**Your task:** Your output should be the lines from the one containing "F41W is overlaid" through the last line below, both ends included, exactly as written and free of pictures.

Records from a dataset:
----------------

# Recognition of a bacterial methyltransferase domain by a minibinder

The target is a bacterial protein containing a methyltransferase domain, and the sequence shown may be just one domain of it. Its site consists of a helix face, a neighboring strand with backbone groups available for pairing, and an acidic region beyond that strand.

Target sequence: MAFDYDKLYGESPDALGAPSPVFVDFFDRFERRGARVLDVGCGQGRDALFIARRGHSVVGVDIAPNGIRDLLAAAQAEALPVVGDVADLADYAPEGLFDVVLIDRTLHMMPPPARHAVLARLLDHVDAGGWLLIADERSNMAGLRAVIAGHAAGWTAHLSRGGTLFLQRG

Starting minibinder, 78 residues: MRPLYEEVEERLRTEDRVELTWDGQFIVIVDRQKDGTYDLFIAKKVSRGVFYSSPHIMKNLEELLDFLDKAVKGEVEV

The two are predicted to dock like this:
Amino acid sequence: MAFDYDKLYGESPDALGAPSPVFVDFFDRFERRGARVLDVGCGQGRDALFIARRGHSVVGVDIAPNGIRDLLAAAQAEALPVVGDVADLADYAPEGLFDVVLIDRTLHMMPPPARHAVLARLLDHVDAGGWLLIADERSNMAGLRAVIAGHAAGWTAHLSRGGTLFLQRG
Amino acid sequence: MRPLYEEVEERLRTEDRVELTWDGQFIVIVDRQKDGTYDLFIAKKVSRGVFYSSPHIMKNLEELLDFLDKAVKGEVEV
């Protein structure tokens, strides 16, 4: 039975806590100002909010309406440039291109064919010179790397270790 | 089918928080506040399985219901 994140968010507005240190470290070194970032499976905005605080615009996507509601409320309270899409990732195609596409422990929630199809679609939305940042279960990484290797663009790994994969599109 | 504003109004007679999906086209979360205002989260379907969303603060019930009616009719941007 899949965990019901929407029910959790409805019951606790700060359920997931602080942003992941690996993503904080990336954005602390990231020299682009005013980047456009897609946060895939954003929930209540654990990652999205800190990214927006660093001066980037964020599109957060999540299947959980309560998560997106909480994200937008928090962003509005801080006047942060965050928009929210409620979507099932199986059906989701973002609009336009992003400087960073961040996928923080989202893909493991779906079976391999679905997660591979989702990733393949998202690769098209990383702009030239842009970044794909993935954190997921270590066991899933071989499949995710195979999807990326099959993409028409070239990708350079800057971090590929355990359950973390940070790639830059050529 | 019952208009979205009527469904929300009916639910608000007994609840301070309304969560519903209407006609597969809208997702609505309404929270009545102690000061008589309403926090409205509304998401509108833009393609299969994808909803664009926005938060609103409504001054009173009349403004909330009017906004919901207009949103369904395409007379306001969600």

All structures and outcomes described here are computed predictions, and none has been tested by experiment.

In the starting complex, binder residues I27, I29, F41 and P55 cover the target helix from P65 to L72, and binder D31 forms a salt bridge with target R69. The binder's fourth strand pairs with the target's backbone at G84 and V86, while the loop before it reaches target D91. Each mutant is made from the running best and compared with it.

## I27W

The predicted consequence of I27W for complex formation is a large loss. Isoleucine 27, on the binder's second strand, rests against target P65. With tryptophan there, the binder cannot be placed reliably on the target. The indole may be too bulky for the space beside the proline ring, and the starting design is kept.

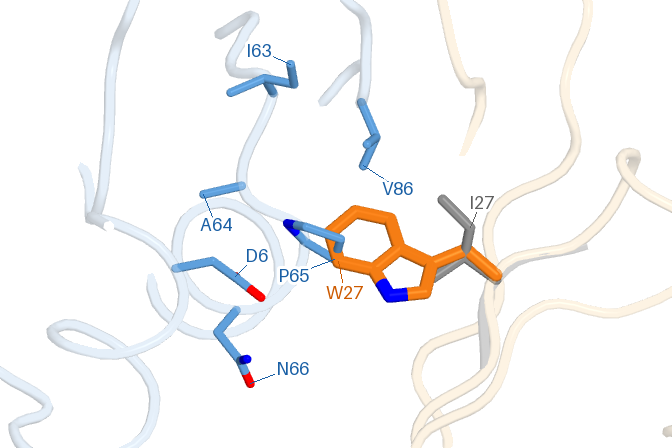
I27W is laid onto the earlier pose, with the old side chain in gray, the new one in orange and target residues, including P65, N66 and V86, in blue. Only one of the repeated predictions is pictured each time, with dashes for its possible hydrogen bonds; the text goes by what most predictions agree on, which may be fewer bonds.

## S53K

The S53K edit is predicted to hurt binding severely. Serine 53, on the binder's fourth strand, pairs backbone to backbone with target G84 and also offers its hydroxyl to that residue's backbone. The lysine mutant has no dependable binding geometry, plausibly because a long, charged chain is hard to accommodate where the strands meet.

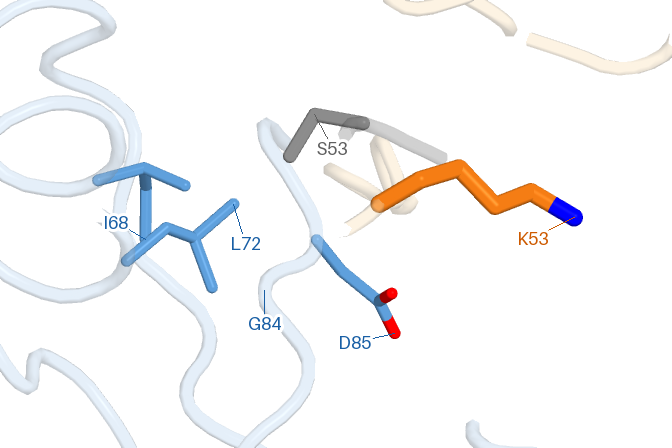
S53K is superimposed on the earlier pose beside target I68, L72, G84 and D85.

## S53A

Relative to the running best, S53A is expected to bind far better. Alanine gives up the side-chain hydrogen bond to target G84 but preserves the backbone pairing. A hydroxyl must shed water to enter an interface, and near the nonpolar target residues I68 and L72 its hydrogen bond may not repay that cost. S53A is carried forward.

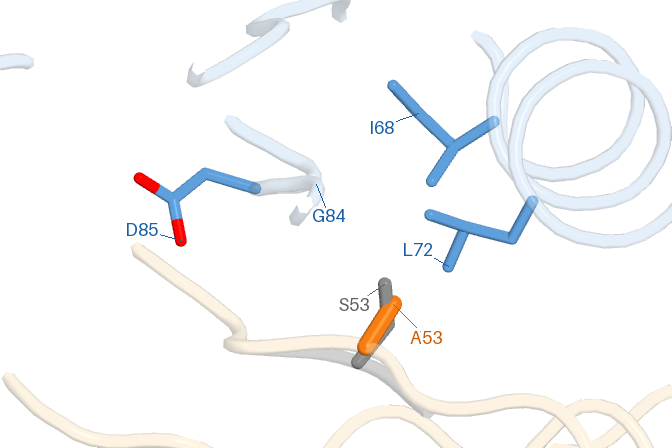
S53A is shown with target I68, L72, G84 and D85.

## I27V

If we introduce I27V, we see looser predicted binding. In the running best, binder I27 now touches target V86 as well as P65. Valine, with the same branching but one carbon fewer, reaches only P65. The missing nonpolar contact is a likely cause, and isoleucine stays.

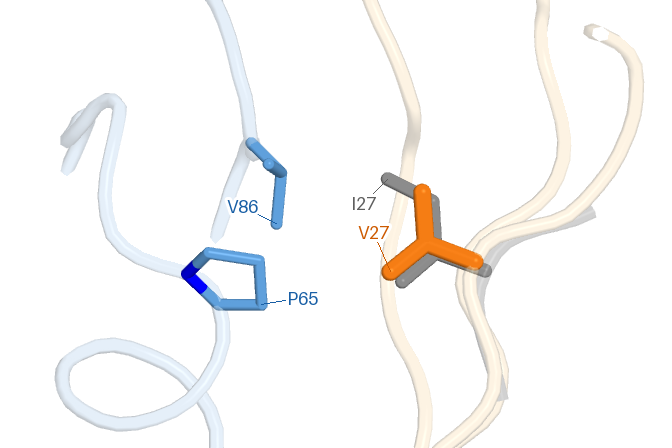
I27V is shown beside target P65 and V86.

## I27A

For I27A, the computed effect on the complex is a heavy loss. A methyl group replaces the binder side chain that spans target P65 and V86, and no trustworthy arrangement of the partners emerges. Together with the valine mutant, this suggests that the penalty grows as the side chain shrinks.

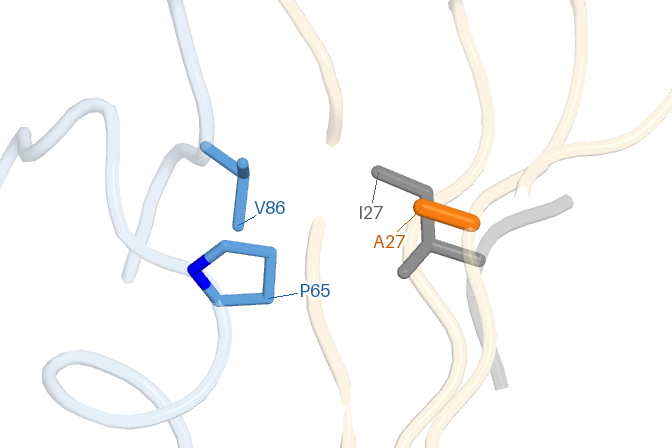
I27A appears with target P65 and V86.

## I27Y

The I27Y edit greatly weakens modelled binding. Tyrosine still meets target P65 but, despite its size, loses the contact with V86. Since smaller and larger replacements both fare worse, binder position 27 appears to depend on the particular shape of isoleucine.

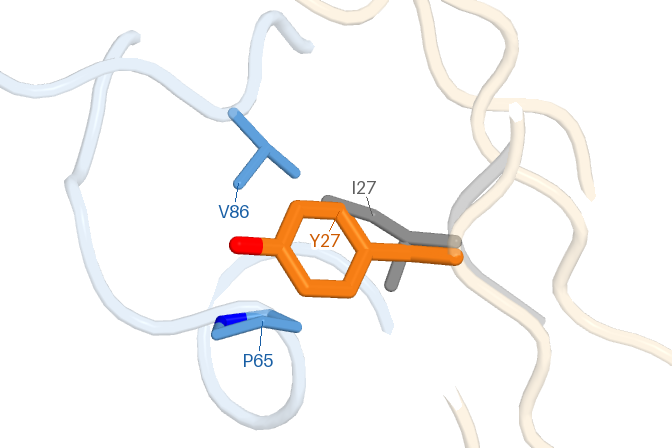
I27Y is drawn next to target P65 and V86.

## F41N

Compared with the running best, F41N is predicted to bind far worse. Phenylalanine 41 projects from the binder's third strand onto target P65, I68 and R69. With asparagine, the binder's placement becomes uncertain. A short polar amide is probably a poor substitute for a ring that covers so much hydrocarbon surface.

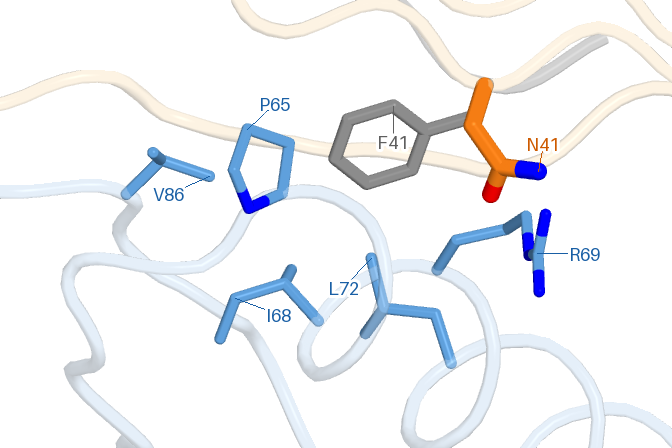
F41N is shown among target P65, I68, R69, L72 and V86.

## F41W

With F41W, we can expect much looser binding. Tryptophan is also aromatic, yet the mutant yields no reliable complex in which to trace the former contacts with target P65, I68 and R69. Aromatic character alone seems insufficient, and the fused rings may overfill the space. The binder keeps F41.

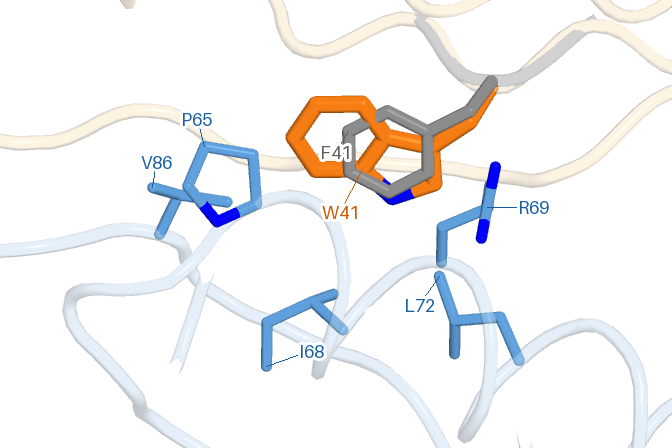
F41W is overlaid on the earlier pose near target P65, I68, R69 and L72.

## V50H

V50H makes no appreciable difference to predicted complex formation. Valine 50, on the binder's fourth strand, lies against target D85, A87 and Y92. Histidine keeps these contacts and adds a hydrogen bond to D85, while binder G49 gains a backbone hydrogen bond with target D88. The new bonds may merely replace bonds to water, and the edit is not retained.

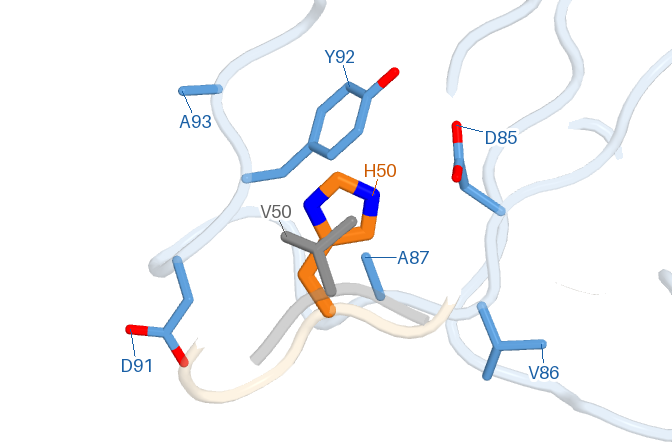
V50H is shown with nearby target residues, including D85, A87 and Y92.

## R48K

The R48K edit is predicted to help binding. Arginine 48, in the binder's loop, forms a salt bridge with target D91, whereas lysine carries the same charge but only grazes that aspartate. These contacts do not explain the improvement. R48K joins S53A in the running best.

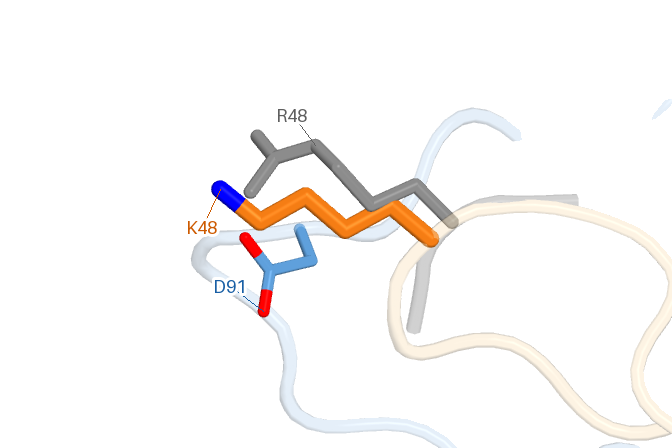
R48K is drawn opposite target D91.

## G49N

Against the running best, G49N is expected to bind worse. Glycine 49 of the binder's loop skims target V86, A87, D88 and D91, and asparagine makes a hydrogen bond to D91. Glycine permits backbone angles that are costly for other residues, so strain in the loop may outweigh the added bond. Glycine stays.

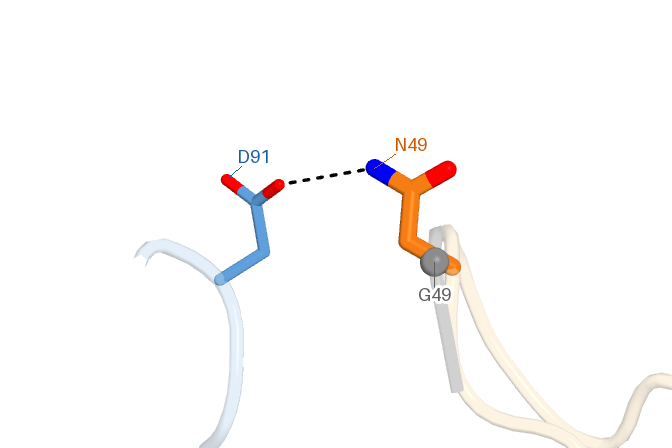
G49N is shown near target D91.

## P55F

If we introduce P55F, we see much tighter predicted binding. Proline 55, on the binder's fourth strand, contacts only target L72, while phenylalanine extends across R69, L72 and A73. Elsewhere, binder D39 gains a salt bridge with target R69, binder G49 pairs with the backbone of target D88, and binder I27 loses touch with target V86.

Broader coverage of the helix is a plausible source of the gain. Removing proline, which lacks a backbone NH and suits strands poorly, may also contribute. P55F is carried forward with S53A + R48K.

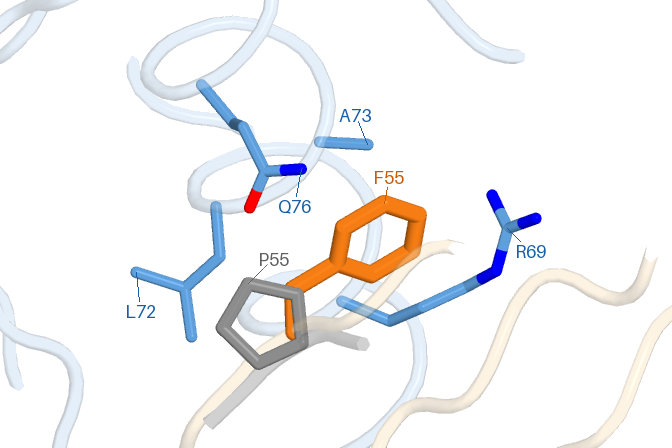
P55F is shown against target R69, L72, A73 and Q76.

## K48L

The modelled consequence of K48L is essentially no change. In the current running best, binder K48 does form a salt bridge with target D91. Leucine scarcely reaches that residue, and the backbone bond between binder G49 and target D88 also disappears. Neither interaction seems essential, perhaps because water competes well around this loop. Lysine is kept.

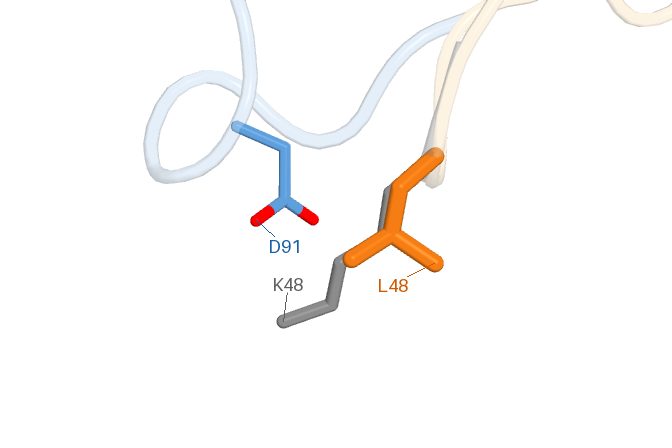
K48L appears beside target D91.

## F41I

----------------

**Output for this task:**
F41W is overlaid on the earlier pose near target P65, I68, R69 and L72.

## V50H

V50H makes no appreciable difference to predicted complex formation. Valine 50, on the binder's fourth strand, lies against target D85, A87 and Y92. Histidine keeps these contacts and adds a hydrogen bond to D85, while binder G49 gains a backbone hydrogen bond with target D88. The new bonds may merely replace bonds to water, and the edit is not retained.

V50H is shown with nearby target residues, including D85, A87 and Y92.

## R48K

The R48K edit is predicted to help binding. Arginine 48, in the binder's loop, forms a salt bridge with target D91, whereas lysine carries the same charge but only grazes that aspartate. These contacts do not explain the improvement. R48K joins S53A in the running best.

R48K is drawn opposite target D91.

## G49N

Against the running best, G49N is expected to bind worse. Glycine 49 of the binder's loop skims target V86, A87, D88 and D91, and asparagine makes a hydrogen bond to D91. Glycine permits backbone angles that are costly for other residues, so strain in the loop may outweigh the added bond. Glycine stays.

G49N is shown near target D91.

## P55F

If we introduce P55F, we see much tighter predicted binding. Proline 55, on the binder's fourth strand, contacts only target L72, while phenylalanine extends across R69, L72 and A73. Elsewhere, binder D39 gains a salt bridge with target R69, binder G49 pairs with the backbone of target D88, and binder I27 loses touch with target V86.

Broader coverage of the helix is a plausible source of the gain. Removing proline, which lacks a backbone NH and suits strands poorly, may also contribute. P55F is carried forward with S53A + R48K.

P55F is shown against target R69, L72, A73 and Q76.

## K48L

The modelled consequence of K48L is essentially no change. In the current running best, binder K48 does form a salt bridge with target D91. Leucine scarcely reaches that residue, and the backbone bond between binder G49 and target D88 also disappears. Neither interaction seems essential, perhaps because water competes well around this loop. Lysine is kept.

K48L appears beside target D91.

## F41I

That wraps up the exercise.